ASSIGNED TASK: The copy has to match the records word for word and include no pictures.

*** RECORDED DATA ***

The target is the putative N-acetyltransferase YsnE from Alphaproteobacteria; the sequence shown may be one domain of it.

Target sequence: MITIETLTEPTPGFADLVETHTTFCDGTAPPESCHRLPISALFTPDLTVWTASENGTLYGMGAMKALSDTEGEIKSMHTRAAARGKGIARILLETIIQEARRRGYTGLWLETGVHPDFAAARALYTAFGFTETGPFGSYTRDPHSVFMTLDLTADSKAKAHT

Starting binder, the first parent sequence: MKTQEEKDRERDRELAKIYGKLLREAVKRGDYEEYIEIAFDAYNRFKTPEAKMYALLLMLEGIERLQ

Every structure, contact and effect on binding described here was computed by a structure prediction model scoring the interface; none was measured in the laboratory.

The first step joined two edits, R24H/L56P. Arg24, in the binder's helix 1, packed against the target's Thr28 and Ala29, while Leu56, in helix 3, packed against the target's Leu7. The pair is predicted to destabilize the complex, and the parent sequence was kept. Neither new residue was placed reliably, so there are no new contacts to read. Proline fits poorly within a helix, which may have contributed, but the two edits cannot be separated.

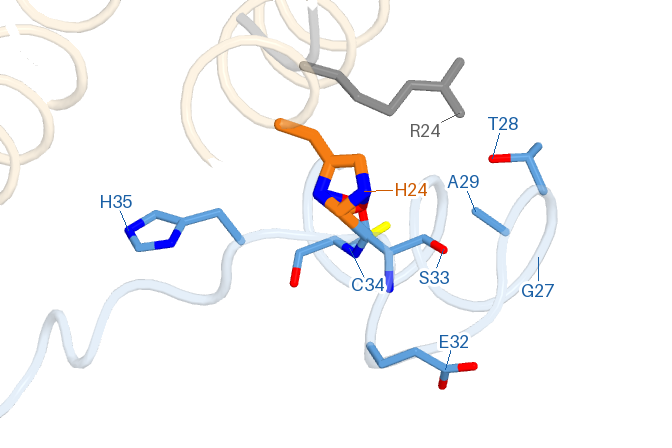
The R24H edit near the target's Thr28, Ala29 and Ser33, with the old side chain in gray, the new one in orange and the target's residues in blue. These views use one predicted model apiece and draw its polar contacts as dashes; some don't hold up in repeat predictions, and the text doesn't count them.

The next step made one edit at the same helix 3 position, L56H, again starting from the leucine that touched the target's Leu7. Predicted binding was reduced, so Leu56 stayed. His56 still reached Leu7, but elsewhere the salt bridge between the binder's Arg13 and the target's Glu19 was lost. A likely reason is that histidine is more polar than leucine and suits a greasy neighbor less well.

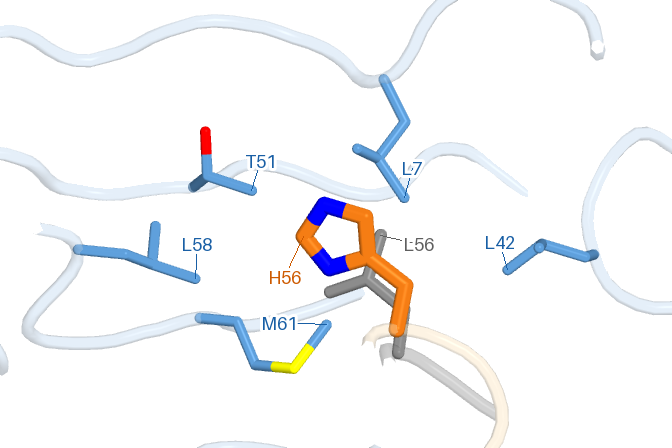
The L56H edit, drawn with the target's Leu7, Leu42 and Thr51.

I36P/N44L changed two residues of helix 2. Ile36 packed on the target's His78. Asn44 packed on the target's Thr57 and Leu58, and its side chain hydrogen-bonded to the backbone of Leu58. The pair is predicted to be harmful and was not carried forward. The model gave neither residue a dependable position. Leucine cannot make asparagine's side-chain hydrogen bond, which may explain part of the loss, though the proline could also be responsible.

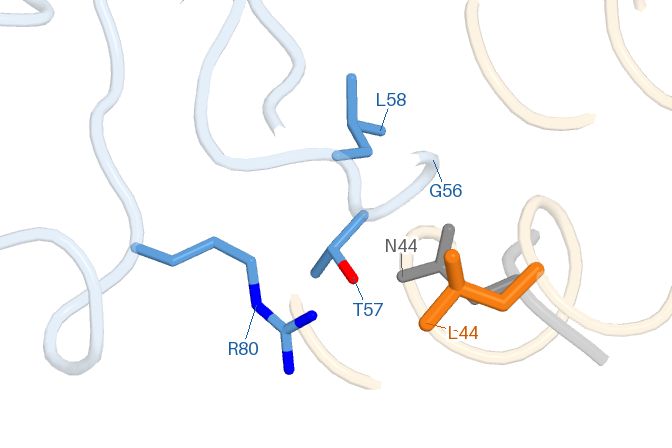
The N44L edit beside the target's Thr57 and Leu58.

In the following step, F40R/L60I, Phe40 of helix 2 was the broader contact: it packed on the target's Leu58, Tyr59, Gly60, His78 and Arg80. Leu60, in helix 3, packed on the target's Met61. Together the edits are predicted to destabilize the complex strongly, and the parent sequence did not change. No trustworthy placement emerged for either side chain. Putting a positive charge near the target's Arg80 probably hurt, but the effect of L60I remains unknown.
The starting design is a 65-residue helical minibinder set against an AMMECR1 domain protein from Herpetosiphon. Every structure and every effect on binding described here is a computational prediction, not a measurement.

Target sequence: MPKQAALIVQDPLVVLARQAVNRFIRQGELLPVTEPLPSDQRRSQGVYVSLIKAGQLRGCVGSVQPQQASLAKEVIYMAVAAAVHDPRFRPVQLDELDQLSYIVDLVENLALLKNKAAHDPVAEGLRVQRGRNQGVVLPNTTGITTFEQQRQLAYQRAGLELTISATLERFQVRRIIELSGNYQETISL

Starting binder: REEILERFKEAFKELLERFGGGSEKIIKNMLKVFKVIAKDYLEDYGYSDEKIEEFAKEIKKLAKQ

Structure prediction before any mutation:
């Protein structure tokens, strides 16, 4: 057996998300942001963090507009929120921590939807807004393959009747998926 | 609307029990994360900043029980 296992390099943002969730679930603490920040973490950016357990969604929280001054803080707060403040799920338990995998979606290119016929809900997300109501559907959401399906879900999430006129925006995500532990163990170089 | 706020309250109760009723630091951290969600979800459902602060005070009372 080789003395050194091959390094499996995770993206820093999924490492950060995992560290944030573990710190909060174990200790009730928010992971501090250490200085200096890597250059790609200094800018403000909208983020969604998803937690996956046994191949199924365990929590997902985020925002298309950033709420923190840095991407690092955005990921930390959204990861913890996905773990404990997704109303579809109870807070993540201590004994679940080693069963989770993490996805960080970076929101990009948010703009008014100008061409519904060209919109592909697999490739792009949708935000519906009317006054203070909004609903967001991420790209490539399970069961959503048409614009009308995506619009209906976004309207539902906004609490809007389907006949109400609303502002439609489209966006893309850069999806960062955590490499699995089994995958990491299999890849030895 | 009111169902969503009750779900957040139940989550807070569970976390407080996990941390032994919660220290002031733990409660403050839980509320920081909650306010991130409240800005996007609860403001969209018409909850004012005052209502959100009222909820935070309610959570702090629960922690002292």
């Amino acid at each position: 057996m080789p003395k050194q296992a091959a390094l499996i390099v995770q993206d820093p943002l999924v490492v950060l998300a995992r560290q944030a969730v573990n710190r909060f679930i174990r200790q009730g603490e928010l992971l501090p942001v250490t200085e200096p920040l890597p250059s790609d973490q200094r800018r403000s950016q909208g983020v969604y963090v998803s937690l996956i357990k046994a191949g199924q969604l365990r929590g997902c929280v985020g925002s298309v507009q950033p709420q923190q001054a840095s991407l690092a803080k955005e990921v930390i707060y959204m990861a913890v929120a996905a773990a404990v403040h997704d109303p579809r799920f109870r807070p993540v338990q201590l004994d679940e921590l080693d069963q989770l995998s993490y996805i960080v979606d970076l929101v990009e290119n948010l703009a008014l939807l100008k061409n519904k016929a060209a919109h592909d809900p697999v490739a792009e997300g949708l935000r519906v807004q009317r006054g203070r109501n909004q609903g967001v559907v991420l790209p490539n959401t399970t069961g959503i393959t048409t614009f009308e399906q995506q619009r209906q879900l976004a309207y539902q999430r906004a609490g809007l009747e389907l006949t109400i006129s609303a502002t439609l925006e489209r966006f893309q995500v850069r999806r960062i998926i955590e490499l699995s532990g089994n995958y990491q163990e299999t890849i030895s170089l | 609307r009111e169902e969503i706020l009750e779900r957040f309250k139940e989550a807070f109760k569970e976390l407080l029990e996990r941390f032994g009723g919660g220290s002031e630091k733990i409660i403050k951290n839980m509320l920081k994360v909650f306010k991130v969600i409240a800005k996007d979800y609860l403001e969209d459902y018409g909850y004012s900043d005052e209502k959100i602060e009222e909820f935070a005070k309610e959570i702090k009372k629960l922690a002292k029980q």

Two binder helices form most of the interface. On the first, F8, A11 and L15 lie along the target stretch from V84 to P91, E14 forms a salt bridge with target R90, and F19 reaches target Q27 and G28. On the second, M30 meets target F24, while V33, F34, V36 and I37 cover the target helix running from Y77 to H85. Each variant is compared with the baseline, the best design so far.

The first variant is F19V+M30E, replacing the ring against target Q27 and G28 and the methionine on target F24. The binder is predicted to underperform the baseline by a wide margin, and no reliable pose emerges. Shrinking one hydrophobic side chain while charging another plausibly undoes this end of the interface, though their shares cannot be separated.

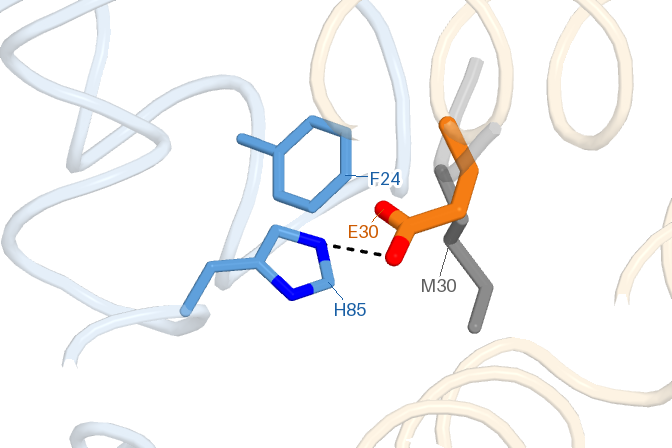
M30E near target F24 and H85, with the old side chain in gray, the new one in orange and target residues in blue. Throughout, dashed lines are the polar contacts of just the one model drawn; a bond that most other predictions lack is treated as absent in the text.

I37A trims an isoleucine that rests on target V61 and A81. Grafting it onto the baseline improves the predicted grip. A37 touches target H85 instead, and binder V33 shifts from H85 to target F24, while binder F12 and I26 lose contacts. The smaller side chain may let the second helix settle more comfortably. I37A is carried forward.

***

TASK OUTPUT:
The target is the putative N-acetyltransferase YsnE from Alphaproteobacteria; the sequence shown may be one domain of it.

Target sequence: MITIETLTEPTPGFADLVETHTTFCDGTAPPESCHRLPISALFTPDLTVWTASENGTLYGMGAMKALSDTEGEIKSMHTRAAARGKGIARILLETIIQEARRRGYTGLWLETGVHPDFAAARALYTAFGFTETGPFGSYTRDPHSVFMTLDLTADSKAKAHT

Starting binder, the first parent sequence: MKTQEEKDRERDRELAKIYGKLLREAVKRGDYEEYIEIAFDAYNRFKTPEAKMYALLLMLEGIERLQ

Every structure, contact and effect on binding described here was computed by a structure prediction model scoring the interface; none was measured in the laboratory.

The first step joined two edits, R24H/L56P. Arg24, in the binder's helix 1, packed against the target's Thr28 and Ala29, while Leu56, in helix 3, packed against the target's Leu7. The pair is predicted to destabilize the complex, and the parent sequence was kept. Neither new residue was placed reliably, so there are no new contacts to read. Proline fits poorly within a helix, which may have contributed, but the two edits cannot be separated.

The R24H edit near the target's Thr28, Ala29 and Ser33, with the old side chain in gray, the new one in orange and the target's residues in blue. These views use one predicted model apiece and draw its polar contacts as dashes; some don't hold up in repeat predictions, and the text doesn't count them.

The next step made one edit at the same helix 3 position, L56H, again starting from the leucine that touched the target's Leu7. Predicted binding was reduced, so Leu56 stayed. His56 still reached Leu7, but elsewhere the salt bridge between the binder's Arg13 and the target's Glu19 was lost. A likely reason is that histidine is more polar than leucine and suits a greasy neighbor less well.

The L56H edit, drawn with the target's Leu7, Leu42 and Thr51.

I36P/N44L changed two residues of helix 2. Ile36 packed on the target's His78. Asn44 packed on the target's Thr57 and Leu58, and its side chain hydrogen-bonded to the backbone of Leu58. The pair is predicted to be harmful and was not carried forward. The model gave neither residue a dependable position. Leucine cannot make asparagine's side-chain hydrogen bond, which may explain part of the loss, though the proline could also be responsible.

The N44L edit beside the target's Thr57 and Leu58.

In the following step, F40R/L60I, Phe40 of helix 2 was the broader contact: it packed on the target's Leu58, Tyr59, Gly60, His78 and Arg80. Leu60, in helix 3, packed on the target's Met61. Together the edits are predicted to destabilize the complex strongly, and the parent sequence did not change. No trustworthy placement emerged for either side chain. Putting a positive charge near the target's Arg80 probably hurt, but the effect of L60I remains unknown.
The starting design is a 65-residue helical minibinder set against an AMMECR1 domain protein from Herpetosiphon. Every structure and every effect on binding described here is a computational prediction, not a measurement.

Target sequence: MPKQAALIVQDPLVVLARQAVNRFIRQGELLPVTEPLPSDQRRSQGVYVSLIKAGQLRGCVGSVQPQQASLAKEVIYMAVAAAVHDPRFRPVQLDELDQLSYIVDLVENLALLKNKAAHDPVAEGLRVQRGRNQGVVLPNTTGITTFEQQRQLAYQRAGLELTISATLERFQVRRIIELSGNYQETISL

Starting binder: REEILERFKEAFKELLERFGGGSEKIIKNMLKVFKVIAKDYLEDYGYSDEKIEEFAKEIKKLAKQ

Structure prediction before any mutation:
């Protein structure tokens, strides 16, 4: 057996998300942001963090507009929120921590939807807004393959009747998926 | 609307029990994360900043029980 296992390099943002969730679930603490920040973490950016357990969604929280001054803080707060403040799920338990995998979606290119016929809900997300109501559907959401399906879900999430006129925006995500532990163990170089 | 706020309250109760009723630091951290969600979800459902602060005070009372 080789003395050194091959390094499996995770993206820093999924490492950060995992560290944030573990710190909060174990200790009730928010992971501090250490200085200096890597250059790609200094800018403000909208983020969604998803937690996956046994191949199924365990929590997902985020925002298309950033709420923190840095991407690092955005990921930390959204990861913890996905773990404990997704109303579809109870807070993540201590004994679940080693069963989770993490996805960080970076929101990009948010703009008014100008061409519904060209919109592909697999490739792009949708935000519906009317006054203070909004609903967001991420790209490539399970069961959503048409614009009308995506619009209906976004309207539902906004609490809007389907006949109400609303502002439609489209966006893309850069999806960062955590490499699995089994995958990491299999890849030895 | 009111169902969503009750779900957040139940989550807070569970976390407080996990941390032994919660220290002031733990409660403050839980509320920081909650306010991130409240800005996007609860403001969209018409909850004012005052209502959100009222909820935070309610959570702090629960922690002292």
């Amino acid at each position: 057996m080789p003395k050194q296992a091959a390094l499996i390099v995770q993206d820093p943002l999924v490492v950060l998300a995992r560290q944030a969730v573990n710190r909060f679930i174990r200790q009730g603490e928010l992971l501090p942001v250490t200085e200096p920040l890597p250059s790609d973490q200094r800018r403000s950016q909208g983020v969604y963090v998803s937690l996956i357990k046994a191949g199924q969604l365990r929590g997902c929280v985020g925002s298309v507009q950033p709420q923190q001054a840095s991407l690092a803080k955005e990921v930390i707060y959204m990861a913890v929120a996905a773990a404990v403040h997704d109303p579809r799920f109870r807070p993540v338990q201590l004994d679940e921590l080693d069963q989770l995998s993490y996805i960080v979606d970076l929101v990009e290119n948010l703009a008014l939807l100008k061409n519904k016929a060209a919109h592909d809900p697999v490739a792009e997300g949708l935000r519906v807004q009317r006054g203070r109501n909004q609903g967001v559907v991420l790209p490539n959401t399970t069961g959503i393959t048409t614009f009308e399906q995506q619009r209906q879900l976004a309207y539902q999430r906004a609490g809007l009747e389907l006949t109400i006129s609303a502002t439609l925006e489209r966006f893309q995500v850069r999806r960062i998926i955590e490499l699995s532990g089994n995958y990491q163990e299999t890849i030895s170089l | 609307r009111e169902e969503i706020l009750e779900r957040f309250k139940e989550a807070f109760k569970e976390l407080l029990e996990r941390f032994g009723g919660g220290s002031e630091k733990i409660i403050k951290n839980m509320l920081k994360v909650f306010k991130v969600i409240a800005k996007d979800y609860l403001e969209d459902y018409g909850y004012s900043d005052e209502k959100i602060e009222e909820f935070a005070k309610e959570i702090k009372k629960l922690a002292k029980q």

Two binder helices form most of the interface. On the first, F8, A11 and L15 lie along the target stretch from V84 to P91, E14 forms a salt bridge with target R90, and F19 reaches target Q27 and G28. On the second, M30 meets target F24, while V33, F34, V36 and I37 cover the target helix running from Y77 to H85. Each variant is compared with the baseline, the best design so far.

The first variant is F19V+M30E, replacing the ring against target Q27 and G28 and the methionine on target F24. The binder is predicted to underperform the baseline by a wide margin, and no reliable pose emerges. Shrinking one hydrophobic side chain while charging another plausibly undoes this end of the interface, though their shares cannot be separated.

M30E near target F24 and H85, with the old side chain in gray, the new one in orange and target residues in blue. Throughout, dashed lines are the polar contacts of just the one model drawn; a bond that most other predictions lack is treated as absent in the text.

I37A trims an isoleucine that rests on target V61 and A81. Grafting it onto the baseline improves the predicted grip. A37 touches target H85 instead, and binder V33 shifts from H85 to target F24, while binder F12 and I26 lose contacts. The smaller side chain may let the second helix settle more comfortably. I37A is carried forward.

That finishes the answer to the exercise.